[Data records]

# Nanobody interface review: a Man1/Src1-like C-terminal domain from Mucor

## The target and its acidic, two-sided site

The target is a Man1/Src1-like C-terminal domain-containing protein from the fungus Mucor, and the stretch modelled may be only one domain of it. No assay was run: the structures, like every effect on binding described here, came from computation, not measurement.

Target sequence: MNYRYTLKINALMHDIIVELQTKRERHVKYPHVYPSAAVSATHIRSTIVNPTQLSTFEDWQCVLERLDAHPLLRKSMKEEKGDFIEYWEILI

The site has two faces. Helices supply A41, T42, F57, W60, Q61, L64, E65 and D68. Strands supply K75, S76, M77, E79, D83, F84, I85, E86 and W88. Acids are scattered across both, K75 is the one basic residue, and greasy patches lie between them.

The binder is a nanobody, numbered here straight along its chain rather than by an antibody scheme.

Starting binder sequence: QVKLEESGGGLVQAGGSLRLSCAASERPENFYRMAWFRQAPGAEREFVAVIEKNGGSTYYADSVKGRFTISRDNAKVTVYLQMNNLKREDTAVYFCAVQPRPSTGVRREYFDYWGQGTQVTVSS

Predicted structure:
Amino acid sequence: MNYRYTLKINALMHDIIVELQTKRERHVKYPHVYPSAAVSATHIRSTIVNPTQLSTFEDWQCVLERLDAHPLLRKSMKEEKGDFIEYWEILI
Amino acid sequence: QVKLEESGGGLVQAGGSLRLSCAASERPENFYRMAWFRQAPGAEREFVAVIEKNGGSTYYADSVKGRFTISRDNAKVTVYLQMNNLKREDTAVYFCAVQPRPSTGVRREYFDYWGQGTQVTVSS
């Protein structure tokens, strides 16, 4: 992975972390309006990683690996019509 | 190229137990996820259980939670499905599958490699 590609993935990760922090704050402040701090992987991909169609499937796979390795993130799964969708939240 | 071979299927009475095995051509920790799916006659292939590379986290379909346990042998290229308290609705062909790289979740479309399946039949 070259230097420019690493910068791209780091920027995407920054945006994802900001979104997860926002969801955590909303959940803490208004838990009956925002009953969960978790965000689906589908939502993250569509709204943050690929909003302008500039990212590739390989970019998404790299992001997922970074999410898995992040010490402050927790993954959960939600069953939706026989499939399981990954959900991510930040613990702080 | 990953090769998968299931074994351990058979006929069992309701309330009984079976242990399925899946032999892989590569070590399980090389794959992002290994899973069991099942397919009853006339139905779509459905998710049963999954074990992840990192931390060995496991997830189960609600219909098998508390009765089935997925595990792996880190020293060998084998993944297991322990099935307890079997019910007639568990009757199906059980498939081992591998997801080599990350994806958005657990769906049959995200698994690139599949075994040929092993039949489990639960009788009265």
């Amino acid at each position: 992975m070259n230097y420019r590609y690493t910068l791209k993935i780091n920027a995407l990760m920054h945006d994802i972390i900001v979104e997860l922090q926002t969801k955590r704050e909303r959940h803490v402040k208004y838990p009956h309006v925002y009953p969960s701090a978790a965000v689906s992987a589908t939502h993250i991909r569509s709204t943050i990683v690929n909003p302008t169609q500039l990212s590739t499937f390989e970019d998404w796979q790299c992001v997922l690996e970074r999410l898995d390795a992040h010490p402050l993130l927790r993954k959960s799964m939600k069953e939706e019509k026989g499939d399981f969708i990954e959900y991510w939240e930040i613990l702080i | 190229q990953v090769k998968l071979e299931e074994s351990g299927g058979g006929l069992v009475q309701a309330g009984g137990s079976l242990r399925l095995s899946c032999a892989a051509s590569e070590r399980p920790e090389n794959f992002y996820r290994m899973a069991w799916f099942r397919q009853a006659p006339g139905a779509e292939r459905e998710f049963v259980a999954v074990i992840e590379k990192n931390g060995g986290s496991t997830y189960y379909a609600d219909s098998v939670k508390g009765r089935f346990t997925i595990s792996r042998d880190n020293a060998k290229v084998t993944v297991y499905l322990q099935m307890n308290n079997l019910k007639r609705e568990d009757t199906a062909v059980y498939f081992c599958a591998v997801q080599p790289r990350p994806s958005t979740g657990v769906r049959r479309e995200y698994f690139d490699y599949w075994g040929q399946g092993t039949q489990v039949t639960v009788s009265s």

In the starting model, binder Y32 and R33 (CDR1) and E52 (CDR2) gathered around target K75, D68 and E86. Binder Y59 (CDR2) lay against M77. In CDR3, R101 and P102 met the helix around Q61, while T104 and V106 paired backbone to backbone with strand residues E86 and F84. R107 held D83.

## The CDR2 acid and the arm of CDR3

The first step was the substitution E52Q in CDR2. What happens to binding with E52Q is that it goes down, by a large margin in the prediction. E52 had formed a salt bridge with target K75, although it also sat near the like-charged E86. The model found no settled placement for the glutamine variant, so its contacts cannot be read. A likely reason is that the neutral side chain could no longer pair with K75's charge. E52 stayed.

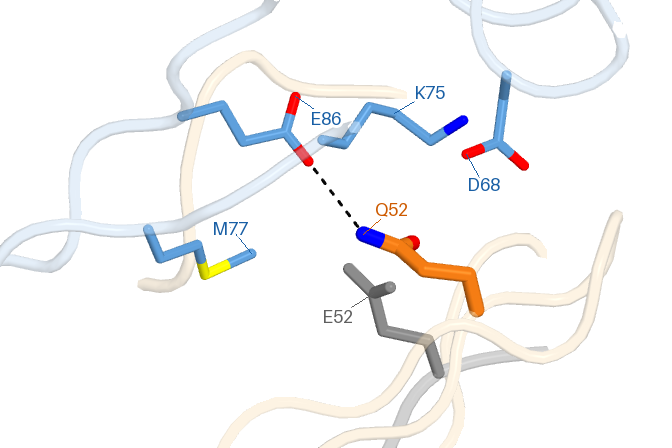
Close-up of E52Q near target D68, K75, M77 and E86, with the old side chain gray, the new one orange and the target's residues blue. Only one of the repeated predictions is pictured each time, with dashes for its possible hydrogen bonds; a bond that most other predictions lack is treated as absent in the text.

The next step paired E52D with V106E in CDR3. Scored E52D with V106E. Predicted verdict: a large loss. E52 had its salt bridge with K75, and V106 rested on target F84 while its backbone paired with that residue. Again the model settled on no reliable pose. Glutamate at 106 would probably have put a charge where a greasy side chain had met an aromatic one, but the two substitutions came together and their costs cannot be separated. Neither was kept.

* _Task requirements_
A precise copy of each record, with the images removed, should be output.

* _Answer box_
# Nanobody interface review: a Man1/Src1-like C-terminal domain from Mucor

## The target and its acidic, two-sided site

The target is a Man1/Src1-like C-terminal domain-containing protein from the fungus Mucor, and the stretch modelled may be only one domain of it. No assay was run: the structures, like every effect on binding described here, came from computation, not measurement.

Target sequence: MNYRYTLKINALMHDIIVELQTKRERHVKYPHVYPSAAVSATHIRSTIVNPTQLSTFEDWQCVLERLDAHPLLRKSMKEEKGDFIEYWEILI

The site has two faces. Helices supply A41, T42, F57, W60, Q61, L64, E65 and D68. Strands supply K75, S76, M77, E79, D83, F84, I85, E86 and W88. Acids are scattered across both, K75 is the one basic residue, and greasy patches lie between them.

The binder is a nanobody, numbered here straight along its chain rather than by an antibody scheme.

Starting binder sequence: QVKLEESGGGLVQAGGSLRLSCAASERPENFYRMAWFRQAPGAEREFVAVIEKNGGSTYYADSVKGRFTISRDNAKVTVYLQMNNLKREDTAVYFCAVQPRPSTGVRREYFDYWGQGTQVTVSS

Predicted structure:
Amino acid sequence: MNYRYTLKINALMHDIIVELQTKRERHVKYPHVYPSAAVSATHIRSTIVNPTQLSTFEDWQCVLERLDAHPLLRKSMKEEKGDFIEYWEILI
Amino acid sequence: QVKLEESGGGLVQAGGSLRLSCAASERPENFYRMAWFRQAPGAEREFVAVIEKNGGSTYYADSVKGRFTISRDNAKVTVYLQMNNLKREDTAVYFCAVQPRPSTGVRREYFDYWGQGTQVTVSS
């Protein structure tokens, strides 16, 4: 992975972390309006990683690996019509 | 190229137990996820259980939670499905599958490699 590609993935990760922090704050402040701090992987991909169609499937796979390795993130799964969708939240 | 071979299927009475095995051509920790799916006659292939590379986290379909346990042998290229308290609705062909790289979740479309399946039949 070259230097420019690493910068791209780091920027995407920054945006994802900001979104997860926002969801955590909303959940803490208004838990009956925002009953969960978790965000689906589908939502993250569509709204943050690929909003302008500039990212590739390989970019998404790299992001997922970074999410898995992040010490402050927790993954959960939600069953939706026989499939399981990954959900991510930040613990702080 | 990953090769998968299931074994351990058979006929069992309701309330009984079976242990399925899946032999892989590569070590399980090389794959992002290994899973069991099942397919009853006339139905779509459905998710049963999954074990992840990192931390060995496991997830189960609600219909098998508390009765089935997925595990792996880190020293060998084998993944297991322990099935307890079997019910007639568990009757199906059980498939081992591998997801080599990350994806958005657990769906049959995200698994690139599949075994040929092993039949489990639960009788009265």
């Amino acid at each position: 992975m070259n230097y420019r590609y690493t910068l791209k993935i780091n920027a995407l990760m920054h945006d994802i972390i900001v979104e997860l922090q926002t969801k955590r704050e909303r959940h803490v402040k208004y838990p009956h309006v925002y009953p969960s701090a978790a965000v689906s992987a589908t939502h993250i991909r569509s709204t943050i990683v690929n909003p302008t169609q500039l990212s590739t499937f390989e970019d998404w796979q790299c992001v997922l690996e970074r999410l898995d390795a992040h010490p402050l993130l927790r993954k959960s799964m939600k069953e939706e019509k026989g499939d399981f969708i990954e959900y991510w939240e930040i613990l702080i | 190229q990953v090769k998968l071979e299931e074994s351990g299927g058979g006929l069992v009475q309701a309330g009984g137990s079976l242990r399925l095995s899946c032999a892989a051509s590569e070590r399980p920790e090389n794959f992002y996820r290994m899973a069991w799916f099942r397919q009853a006659p006339g139905a779509e292939r459905e998710f049963v259980a999954v074990i992840e590379k990192n931390g060995g986290s496991t997830y189960y379909a609600d219909s098998v939670k508390g009765r089935f346990t997925i595990s792996r042998d880190n020293a060998k290229v084998t993944v297991y499905l322990q099935m307890n308290n079997l019910k007639r609705e568990d009757t199906a062909v059980y498939f081992c599958a591998v997801q080599p790289r990350p994806s958005t979740g657990v769906r049959r479309e995200y698994f690139d490699y599949w075994g040929q399946g092993t039949q489990v039949t639960v009788s009265s």

In the starting model, binder Y32 and R33 (CDR1) and E52 (CDR2) gathered around target K75, D68 and E86. Binder Y59 (CDR2) lay against M77. In CDR3, R101 and P102 met the helix around Q61, while T104 and V106 paired backbone to backbone with strand residues E86 and F84. R107 held D83.

## The CDR2 acid and the arm of CDR3

The first step was the substitution E52Q in CDR2. What happens to binding with E52Q is that it goes down, by a large margin in the prediction. E52 had formed a salt bridge with target K75, although it also sat near the like-charged E86. The model found no settled placement for the glutamine variant, so its contacts cannot be read. A likely reason is that the neutral side chain could no longer pair with K75's charge. E52 stayed.

Close-up of E52Q near target D68, K75, M77 and E86, with the old side chain gray, the new one orange and the target's residues blue. Only one of the repeated predictions is pictured each time, with dashes for its possible hydrogen bonds; a bond that most other predictions lack is treated as absent in the text.

The next step paired E52D with V106E in CDR3. Scored E52D with V106E. Predicted verdict: a large loss. E52 had its salt bridge with K75, and V106 rested on target F84 while its backbone paired with that residue. Again the model settled on no reliable pose. Glutamate at 106 would probably have put a charge where a greasy side chain had met an aromatic one, but the two substitutions came together and their costs cannot be separated. Neither was kept.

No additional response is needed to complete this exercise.